The BIOS update did not solve anything :'( . I will check the voltages once I get back home and can fix the thing. It feels kind of hopeless being in Italy right now :/ .

Link to comment
Share on other sites

A LOT of such hangs on old computers are due to motherboards with bad caps, open the case, and see if the tops of the caps are bulging, as well as due to faulty and aging PSUs.

Also, you might want to check your error logs for anything suspicious, and make sure your drivers are all the latest WHQL versions.

When it hangs, does pressing caps lock toggle the light on the keyboard (assuming it has one), or is it responsive to pings? (there's hard and soft hangs, trying to confirm which kind it is)

Try configuring your registry to generate manual crashes (to get crash dumps), i.e. HKLM\SYSTEM\CurrentControlSet\Services\i8042prt\Parameters\CrashOnCtrlScroll, new DWORD, value = 1 (I've never seen anyone else use that reg tweak on their installs besides me, or the symbol path for that matter). Then when it hangs, hold the right CTRL key down, and double tap scroll lock. (there's also the possibility of booting in debug mode, and debugging the crashed box over serial or firewire with WinDbg, but that requires good system/debugging knowledge, and being setup to do that...)
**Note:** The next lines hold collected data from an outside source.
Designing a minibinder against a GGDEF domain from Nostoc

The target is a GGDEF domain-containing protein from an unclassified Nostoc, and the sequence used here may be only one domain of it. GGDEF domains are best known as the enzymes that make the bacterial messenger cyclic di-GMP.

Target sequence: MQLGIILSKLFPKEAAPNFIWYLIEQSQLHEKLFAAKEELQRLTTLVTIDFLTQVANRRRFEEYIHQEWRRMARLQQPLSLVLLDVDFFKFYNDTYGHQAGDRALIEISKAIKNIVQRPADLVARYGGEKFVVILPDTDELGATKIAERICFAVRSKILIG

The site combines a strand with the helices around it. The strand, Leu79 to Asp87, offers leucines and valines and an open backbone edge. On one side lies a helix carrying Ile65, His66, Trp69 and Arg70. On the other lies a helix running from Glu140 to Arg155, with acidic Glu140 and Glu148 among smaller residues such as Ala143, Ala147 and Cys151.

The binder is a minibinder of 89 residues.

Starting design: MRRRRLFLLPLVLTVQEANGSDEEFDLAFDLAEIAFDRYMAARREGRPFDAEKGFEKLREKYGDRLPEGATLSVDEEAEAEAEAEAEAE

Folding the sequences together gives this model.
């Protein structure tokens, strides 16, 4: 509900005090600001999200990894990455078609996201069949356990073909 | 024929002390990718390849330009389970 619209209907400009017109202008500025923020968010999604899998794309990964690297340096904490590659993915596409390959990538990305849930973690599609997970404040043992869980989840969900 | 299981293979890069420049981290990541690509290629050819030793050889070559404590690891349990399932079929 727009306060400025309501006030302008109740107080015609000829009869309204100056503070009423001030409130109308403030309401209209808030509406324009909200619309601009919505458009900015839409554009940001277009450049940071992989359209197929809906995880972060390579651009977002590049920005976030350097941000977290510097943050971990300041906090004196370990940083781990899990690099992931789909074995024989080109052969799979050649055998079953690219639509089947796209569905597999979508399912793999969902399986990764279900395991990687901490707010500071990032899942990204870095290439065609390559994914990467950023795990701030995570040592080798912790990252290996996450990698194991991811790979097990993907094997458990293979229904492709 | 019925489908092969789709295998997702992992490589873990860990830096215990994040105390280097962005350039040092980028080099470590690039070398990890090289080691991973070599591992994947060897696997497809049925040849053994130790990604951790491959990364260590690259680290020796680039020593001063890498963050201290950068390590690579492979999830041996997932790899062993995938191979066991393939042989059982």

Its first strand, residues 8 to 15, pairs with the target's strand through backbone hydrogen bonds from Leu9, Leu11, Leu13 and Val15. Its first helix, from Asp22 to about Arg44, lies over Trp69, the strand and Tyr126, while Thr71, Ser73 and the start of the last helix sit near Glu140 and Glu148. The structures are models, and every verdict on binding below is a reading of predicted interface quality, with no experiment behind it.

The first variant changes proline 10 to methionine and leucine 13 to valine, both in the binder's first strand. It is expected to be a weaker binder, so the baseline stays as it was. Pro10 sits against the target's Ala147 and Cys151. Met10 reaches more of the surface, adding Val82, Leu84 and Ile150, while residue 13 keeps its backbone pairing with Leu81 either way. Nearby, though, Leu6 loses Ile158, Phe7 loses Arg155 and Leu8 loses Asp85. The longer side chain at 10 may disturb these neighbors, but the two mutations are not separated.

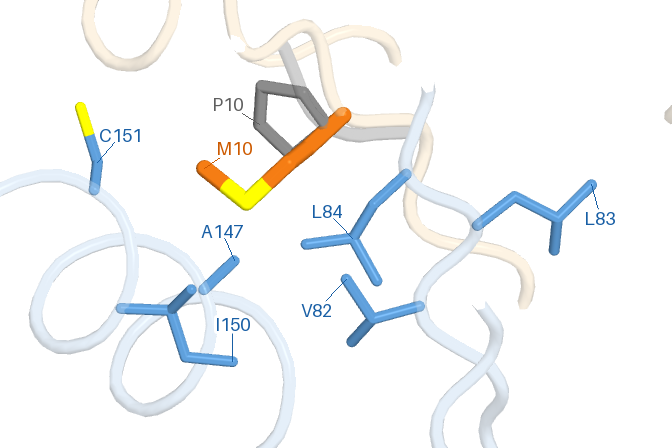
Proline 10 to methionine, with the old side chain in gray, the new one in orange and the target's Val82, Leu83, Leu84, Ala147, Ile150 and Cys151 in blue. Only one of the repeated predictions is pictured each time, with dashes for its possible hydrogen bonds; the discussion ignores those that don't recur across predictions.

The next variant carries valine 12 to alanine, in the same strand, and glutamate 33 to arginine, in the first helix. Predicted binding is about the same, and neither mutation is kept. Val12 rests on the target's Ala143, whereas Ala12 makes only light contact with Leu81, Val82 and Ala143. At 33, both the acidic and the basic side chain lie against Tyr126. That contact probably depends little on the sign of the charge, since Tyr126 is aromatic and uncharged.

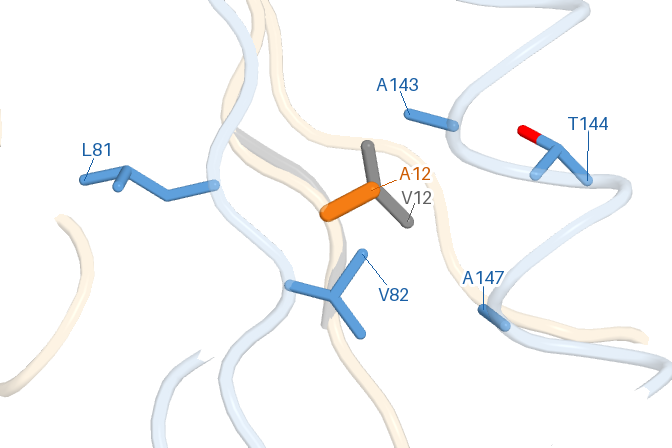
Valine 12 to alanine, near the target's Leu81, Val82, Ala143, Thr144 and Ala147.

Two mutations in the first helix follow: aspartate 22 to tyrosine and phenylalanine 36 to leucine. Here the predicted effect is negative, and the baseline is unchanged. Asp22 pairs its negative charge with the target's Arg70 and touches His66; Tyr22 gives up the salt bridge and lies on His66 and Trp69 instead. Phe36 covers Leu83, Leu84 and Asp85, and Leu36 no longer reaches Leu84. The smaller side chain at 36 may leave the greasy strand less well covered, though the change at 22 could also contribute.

On the other hand, I can't say I've been very lucky when it comes to VIA chipsets and stability. Haven't had one in a while though (burn me once...)

Edited by crahak
Link to comment
Share on other sites

The numlock is still lit when it's down, but it does not respond to anything.

I've checked the voltages with Motherboard Monitor and they all seem to look fine. I've set it up to monitor temperatures and fanspeeds and send email alerts when alarms have been breached. Though I think the problem lies elsewhere.

What if... What if it just is my processors instability? Can it be that simple? The processor can't cope with 72 hours of uptime? When I bought it, the salesman said the s478 Pentium processors were unstable.

Link to comment
Share on other sites

but it does not respond to anything.

Then it's a hard hang, which is most of the time broken hardware.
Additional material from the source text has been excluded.